Injustice territoriale

 

Froid glacial, neige atteignant par endroits deux mètres de hauteur et voilà l’unique chemin sinueux reliant le douar au reste du monde coupé. « Nous devons systématiquement prévoir des provisions en abondance pour affronter les temps difficiles de l’isolement. Gaz, denrées alimentaires, eau… sinon c’est la catastrophe pour ces familles», explique, au téléphone Ahmed Idrissi acteur associatif et guide touristique à Tichoukt.

Mais le pire arrive lorsqu’une urgence médicale intervient en pleine période d’isolement. « Un accouchement, une urgence, un accident… lorsque ça arrive les habitants font de leur mieux pour y arriver mais ce n’est pas évident lorsqu’ils affrontent un mur de neige qui bloque les routes », explique Hassan qui exerce également comme instituteur à l’école du village.

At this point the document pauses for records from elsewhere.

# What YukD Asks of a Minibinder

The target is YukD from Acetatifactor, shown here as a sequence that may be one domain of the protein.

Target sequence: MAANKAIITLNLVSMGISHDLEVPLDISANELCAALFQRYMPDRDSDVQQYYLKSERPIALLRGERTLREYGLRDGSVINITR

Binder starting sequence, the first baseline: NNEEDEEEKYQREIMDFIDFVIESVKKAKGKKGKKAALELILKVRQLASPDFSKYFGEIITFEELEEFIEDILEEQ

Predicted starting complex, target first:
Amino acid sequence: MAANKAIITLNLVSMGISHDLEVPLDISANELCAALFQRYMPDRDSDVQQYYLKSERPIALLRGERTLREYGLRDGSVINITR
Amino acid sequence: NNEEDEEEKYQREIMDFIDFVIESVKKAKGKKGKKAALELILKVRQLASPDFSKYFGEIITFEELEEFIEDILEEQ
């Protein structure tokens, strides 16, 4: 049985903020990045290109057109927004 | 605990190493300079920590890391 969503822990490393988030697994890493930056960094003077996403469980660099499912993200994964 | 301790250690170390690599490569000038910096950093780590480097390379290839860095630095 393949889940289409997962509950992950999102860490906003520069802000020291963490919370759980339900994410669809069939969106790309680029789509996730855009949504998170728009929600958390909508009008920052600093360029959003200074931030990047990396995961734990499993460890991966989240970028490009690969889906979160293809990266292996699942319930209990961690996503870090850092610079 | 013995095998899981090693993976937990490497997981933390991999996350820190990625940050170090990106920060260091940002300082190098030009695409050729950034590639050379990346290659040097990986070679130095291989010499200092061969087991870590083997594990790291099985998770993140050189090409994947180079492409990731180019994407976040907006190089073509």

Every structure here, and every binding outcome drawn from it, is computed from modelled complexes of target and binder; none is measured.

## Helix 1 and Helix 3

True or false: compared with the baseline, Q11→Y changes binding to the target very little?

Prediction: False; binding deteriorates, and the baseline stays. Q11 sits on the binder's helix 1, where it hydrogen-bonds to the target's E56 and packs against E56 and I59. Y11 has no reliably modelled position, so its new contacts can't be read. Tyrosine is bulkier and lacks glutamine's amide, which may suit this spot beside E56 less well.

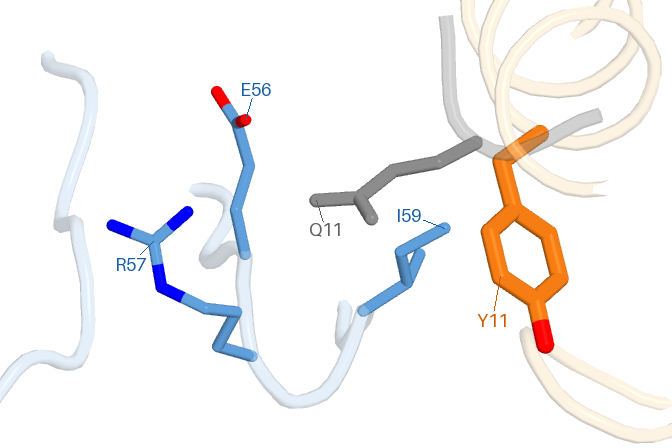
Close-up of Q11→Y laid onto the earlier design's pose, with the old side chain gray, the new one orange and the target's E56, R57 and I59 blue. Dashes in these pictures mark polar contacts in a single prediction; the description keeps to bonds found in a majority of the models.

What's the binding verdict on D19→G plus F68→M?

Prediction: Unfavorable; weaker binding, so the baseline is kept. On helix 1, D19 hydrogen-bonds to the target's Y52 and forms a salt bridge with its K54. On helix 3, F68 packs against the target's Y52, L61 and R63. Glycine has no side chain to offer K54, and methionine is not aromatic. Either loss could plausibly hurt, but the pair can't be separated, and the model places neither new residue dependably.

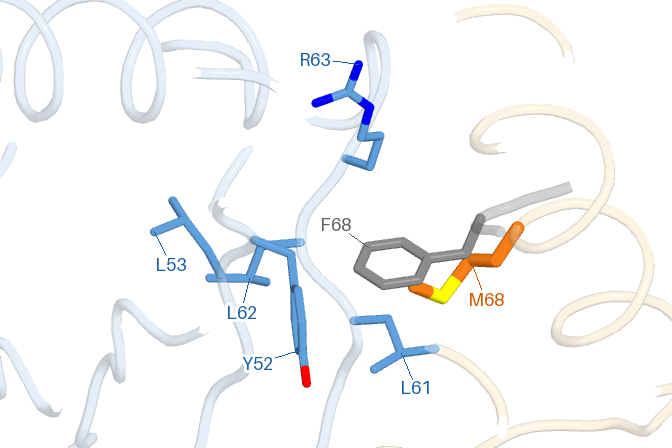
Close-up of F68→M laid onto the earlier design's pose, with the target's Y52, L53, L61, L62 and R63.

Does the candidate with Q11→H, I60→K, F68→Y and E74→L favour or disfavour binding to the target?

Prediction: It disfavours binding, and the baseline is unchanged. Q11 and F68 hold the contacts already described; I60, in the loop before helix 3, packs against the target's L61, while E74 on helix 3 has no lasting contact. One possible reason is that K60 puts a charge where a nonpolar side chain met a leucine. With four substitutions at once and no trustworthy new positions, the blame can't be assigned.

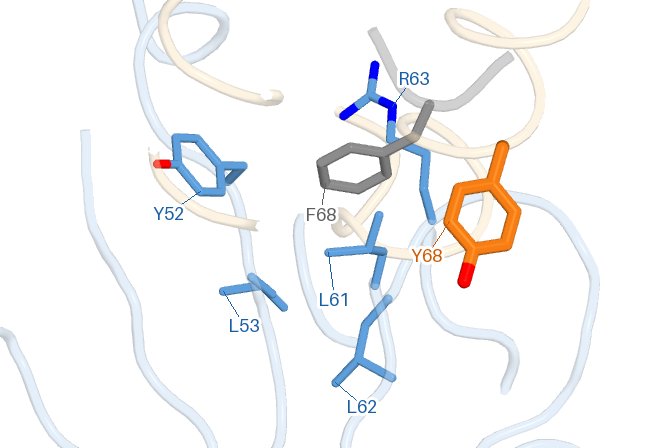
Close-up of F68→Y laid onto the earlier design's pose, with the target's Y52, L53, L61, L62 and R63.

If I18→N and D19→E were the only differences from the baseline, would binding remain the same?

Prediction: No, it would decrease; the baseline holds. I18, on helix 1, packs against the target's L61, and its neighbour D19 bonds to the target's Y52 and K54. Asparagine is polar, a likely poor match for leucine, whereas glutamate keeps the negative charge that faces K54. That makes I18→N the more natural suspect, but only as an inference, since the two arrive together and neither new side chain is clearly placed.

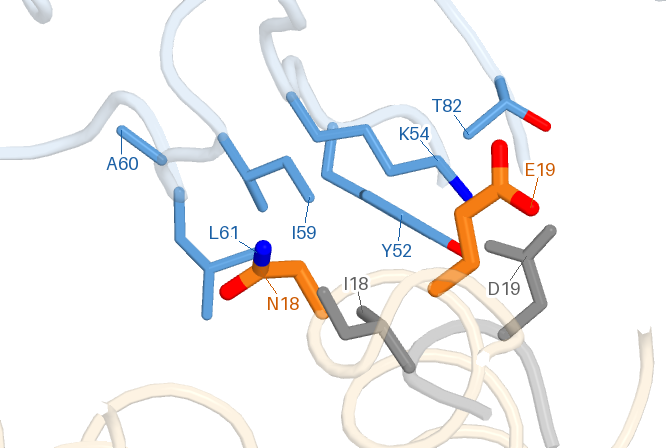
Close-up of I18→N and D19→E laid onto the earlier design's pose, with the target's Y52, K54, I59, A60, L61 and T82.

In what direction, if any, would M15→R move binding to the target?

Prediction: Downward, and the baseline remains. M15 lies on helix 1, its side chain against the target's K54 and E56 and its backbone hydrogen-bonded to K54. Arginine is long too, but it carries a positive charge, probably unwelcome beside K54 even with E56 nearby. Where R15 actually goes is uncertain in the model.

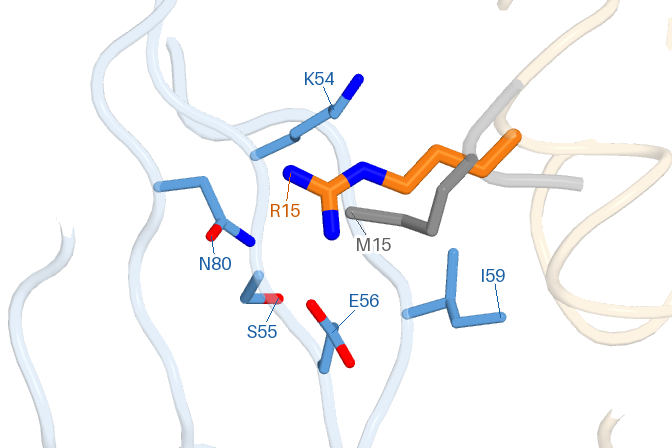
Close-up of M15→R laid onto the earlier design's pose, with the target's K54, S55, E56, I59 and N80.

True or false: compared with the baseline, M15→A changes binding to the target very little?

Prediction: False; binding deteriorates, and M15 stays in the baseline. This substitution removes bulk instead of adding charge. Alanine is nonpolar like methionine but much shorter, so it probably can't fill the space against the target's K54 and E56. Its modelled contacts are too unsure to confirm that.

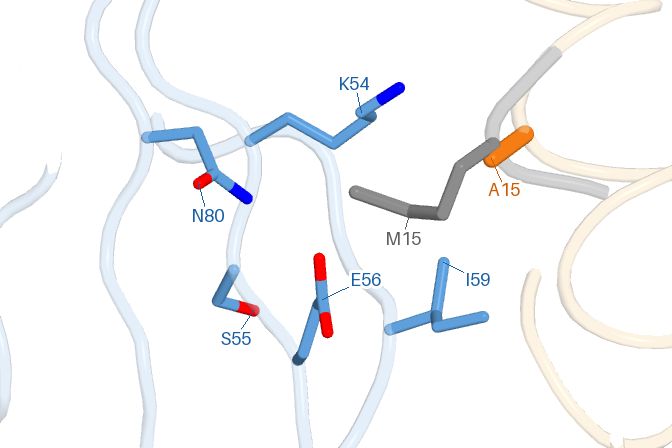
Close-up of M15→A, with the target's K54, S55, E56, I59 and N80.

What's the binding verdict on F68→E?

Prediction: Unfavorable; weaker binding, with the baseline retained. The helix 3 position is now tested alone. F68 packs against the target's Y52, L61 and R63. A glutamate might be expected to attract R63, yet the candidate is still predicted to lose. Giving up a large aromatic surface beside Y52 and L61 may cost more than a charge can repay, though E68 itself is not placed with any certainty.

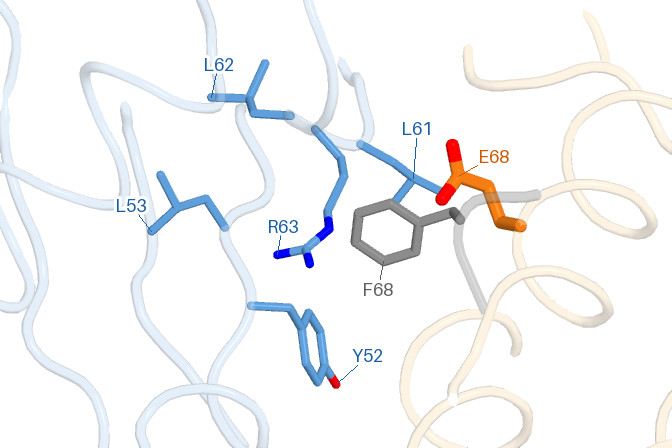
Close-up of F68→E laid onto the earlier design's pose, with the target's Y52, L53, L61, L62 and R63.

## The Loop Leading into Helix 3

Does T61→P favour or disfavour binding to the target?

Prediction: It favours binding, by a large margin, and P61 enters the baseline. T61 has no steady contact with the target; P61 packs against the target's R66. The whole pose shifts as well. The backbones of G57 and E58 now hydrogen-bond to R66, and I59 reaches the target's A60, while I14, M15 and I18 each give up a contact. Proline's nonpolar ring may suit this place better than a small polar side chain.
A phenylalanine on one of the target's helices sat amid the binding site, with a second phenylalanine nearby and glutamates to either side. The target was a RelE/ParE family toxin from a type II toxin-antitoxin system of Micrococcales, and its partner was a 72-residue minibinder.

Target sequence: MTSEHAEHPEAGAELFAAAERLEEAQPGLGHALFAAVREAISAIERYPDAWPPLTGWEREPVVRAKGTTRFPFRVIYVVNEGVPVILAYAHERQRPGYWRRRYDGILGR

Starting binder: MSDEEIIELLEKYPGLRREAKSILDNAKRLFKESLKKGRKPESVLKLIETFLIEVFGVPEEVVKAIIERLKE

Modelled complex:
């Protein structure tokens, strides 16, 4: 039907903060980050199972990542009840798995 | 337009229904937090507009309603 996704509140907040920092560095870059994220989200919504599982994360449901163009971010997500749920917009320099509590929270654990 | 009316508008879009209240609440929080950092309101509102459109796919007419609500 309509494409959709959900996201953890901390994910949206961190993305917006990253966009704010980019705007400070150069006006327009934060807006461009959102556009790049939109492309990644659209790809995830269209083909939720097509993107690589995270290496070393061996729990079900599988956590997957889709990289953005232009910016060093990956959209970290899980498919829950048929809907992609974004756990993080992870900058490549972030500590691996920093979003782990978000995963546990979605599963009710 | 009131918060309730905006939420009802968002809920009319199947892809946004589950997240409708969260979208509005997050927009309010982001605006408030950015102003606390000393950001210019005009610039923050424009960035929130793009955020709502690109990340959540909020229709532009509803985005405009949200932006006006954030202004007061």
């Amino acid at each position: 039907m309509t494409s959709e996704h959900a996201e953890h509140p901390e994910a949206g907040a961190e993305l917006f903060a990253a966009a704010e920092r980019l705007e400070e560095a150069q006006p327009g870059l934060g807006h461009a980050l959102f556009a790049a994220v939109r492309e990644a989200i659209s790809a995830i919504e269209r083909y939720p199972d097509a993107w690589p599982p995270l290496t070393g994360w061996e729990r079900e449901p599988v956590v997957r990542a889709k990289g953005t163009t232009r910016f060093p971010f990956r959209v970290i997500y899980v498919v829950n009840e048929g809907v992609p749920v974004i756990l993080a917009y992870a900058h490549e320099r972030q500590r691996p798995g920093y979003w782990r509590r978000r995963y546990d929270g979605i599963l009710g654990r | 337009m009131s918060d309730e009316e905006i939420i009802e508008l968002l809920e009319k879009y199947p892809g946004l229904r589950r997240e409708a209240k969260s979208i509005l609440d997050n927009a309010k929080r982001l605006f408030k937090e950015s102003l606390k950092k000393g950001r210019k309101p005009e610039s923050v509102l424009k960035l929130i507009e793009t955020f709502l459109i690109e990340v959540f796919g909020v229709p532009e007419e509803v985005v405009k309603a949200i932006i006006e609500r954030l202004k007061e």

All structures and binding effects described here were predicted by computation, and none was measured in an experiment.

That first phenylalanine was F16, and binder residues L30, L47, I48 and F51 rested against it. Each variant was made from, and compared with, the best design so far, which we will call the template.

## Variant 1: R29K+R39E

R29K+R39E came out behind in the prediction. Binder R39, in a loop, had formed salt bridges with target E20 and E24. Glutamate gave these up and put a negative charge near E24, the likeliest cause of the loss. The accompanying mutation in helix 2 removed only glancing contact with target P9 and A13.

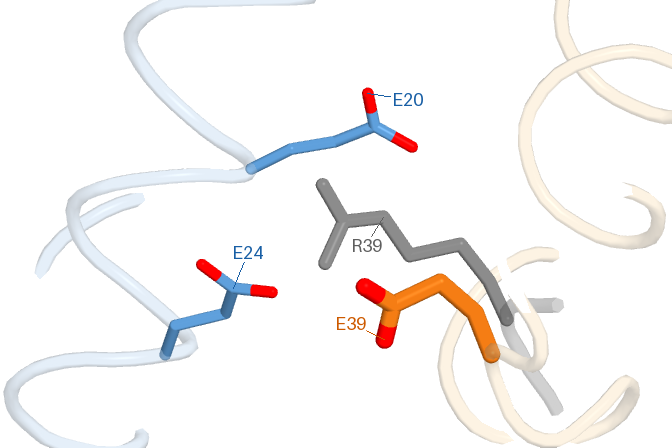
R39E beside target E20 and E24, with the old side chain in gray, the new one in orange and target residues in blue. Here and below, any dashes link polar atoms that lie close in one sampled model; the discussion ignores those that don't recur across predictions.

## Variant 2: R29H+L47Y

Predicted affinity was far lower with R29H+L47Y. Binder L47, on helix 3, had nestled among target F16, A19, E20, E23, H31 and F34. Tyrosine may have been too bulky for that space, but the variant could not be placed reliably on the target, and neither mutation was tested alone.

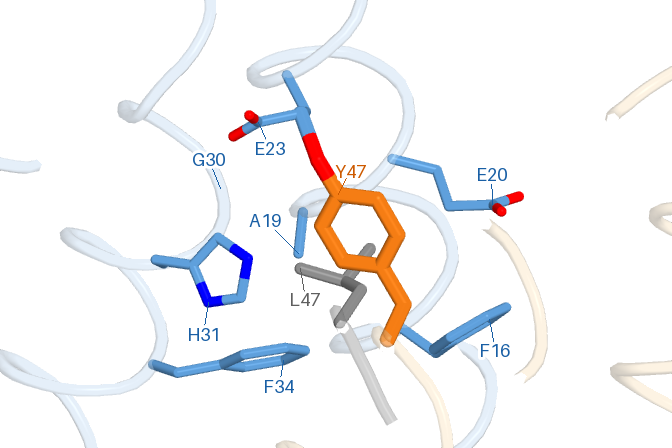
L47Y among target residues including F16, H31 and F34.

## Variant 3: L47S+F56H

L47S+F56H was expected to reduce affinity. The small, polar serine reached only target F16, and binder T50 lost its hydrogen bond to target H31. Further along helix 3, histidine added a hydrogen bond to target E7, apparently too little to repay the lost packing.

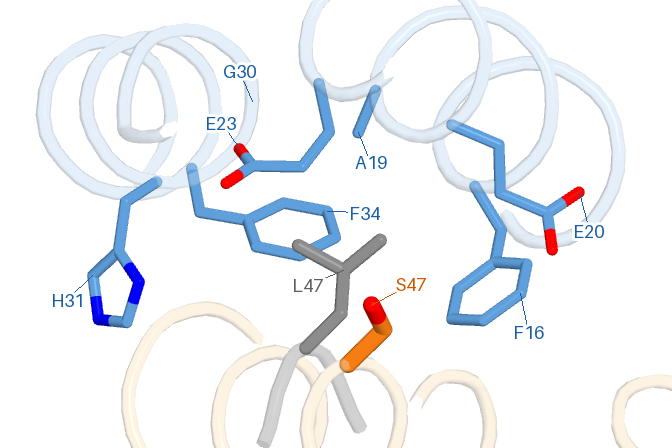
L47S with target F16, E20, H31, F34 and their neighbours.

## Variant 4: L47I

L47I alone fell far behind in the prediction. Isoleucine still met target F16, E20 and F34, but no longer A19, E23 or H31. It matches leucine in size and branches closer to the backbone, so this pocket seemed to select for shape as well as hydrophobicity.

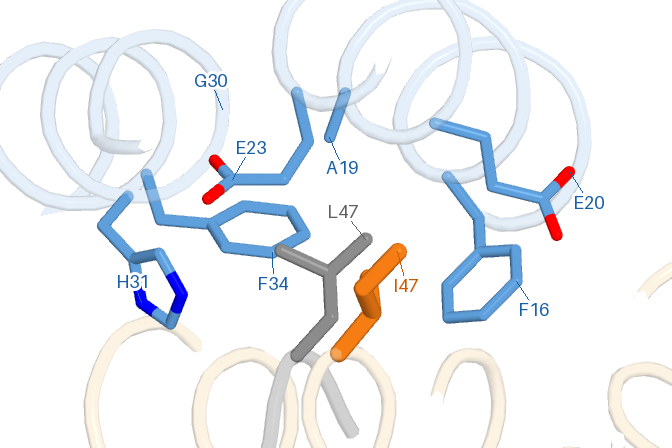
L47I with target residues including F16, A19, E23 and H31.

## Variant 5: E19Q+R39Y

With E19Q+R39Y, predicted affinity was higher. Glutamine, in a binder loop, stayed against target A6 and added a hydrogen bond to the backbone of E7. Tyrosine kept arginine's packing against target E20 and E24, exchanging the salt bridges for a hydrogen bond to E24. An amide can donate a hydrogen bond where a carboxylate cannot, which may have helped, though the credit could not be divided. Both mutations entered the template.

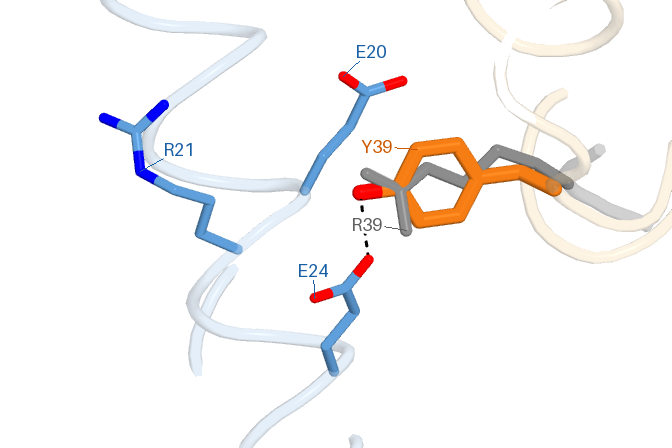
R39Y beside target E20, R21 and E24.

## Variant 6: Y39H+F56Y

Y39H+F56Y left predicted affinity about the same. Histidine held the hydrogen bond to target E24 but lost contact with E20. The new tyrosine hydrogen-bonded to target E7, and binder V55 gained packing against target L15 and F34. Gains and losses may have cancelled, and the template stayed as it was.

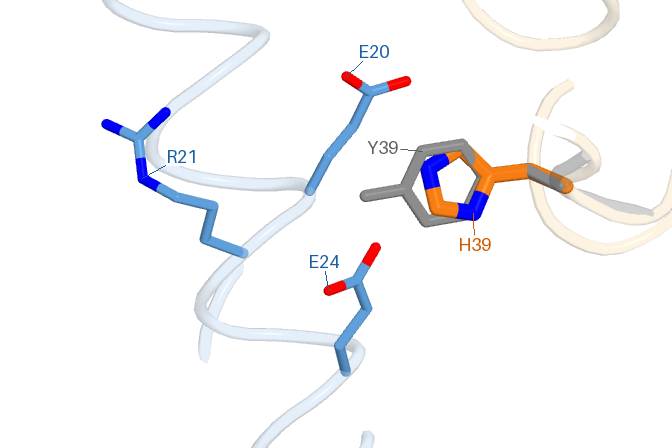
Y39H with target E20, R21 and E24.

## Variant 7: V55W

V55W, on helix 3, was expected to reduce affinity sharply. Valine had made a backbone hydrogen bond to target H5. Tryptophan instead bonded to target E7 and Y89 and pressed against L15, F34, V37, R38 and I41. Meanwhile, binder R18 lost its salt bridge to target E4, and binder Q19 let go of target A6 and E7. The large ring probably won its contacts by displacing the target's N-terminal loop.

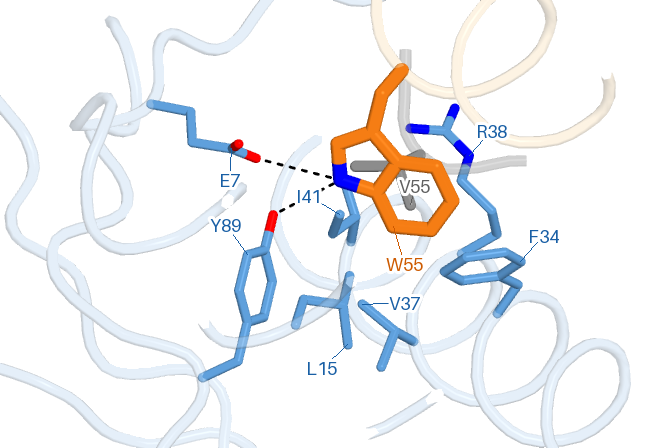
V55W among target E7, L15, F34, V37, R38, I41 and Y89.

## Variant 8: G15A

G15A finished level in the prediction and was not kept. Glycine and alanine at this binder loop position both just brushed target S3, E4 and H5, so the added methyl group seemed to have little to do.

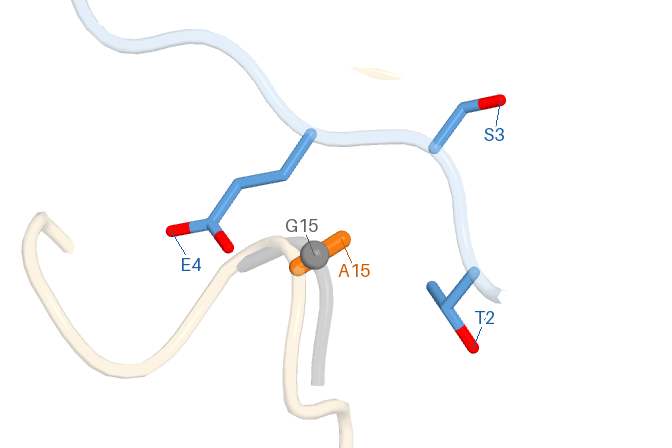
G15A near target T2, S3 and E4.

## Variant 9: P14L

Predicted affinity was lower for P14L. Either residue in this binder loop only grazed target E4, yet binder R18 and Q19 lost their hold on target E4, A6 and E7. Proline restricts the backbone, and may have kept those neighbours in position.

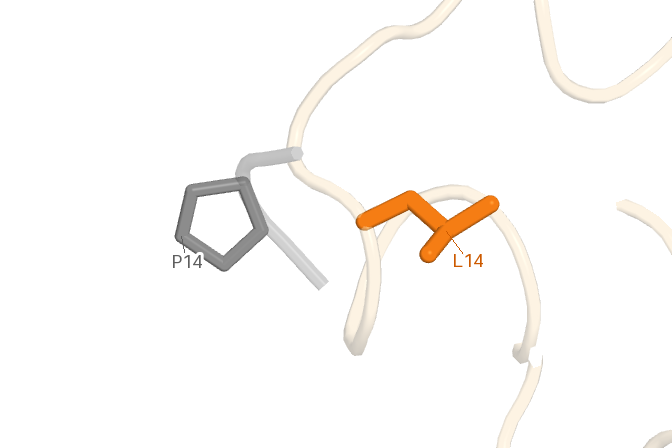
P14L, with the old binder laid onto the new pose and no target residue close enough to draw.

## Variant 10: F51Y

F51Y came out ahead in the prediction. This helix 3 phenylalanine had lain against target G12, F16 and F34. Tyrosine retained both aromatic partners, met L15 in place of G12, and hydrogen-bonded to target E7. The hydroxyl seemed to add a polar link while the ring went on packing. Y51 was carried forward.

« Nous n’avons pas le choix. C’est notre destin ! », commente, un sourire résigné aux lèvres, Mohamed Arouz. «Un destin qui pourrait tout de même être plus clément si les douars étaient reliés au réseau d’approvisionnement en eau et en électricité, si une véritable route les liait au reste du monde, s’ils sont reliés au réseau de télécommunication, si la commune dépêche  un chasse neige pour ouvrir les routes, si un internat est ouvert au village pour accueillir les élèves qui affrontent la mort par le froid pour se rendre à l’école…», s’insurge Hassan Achiakh.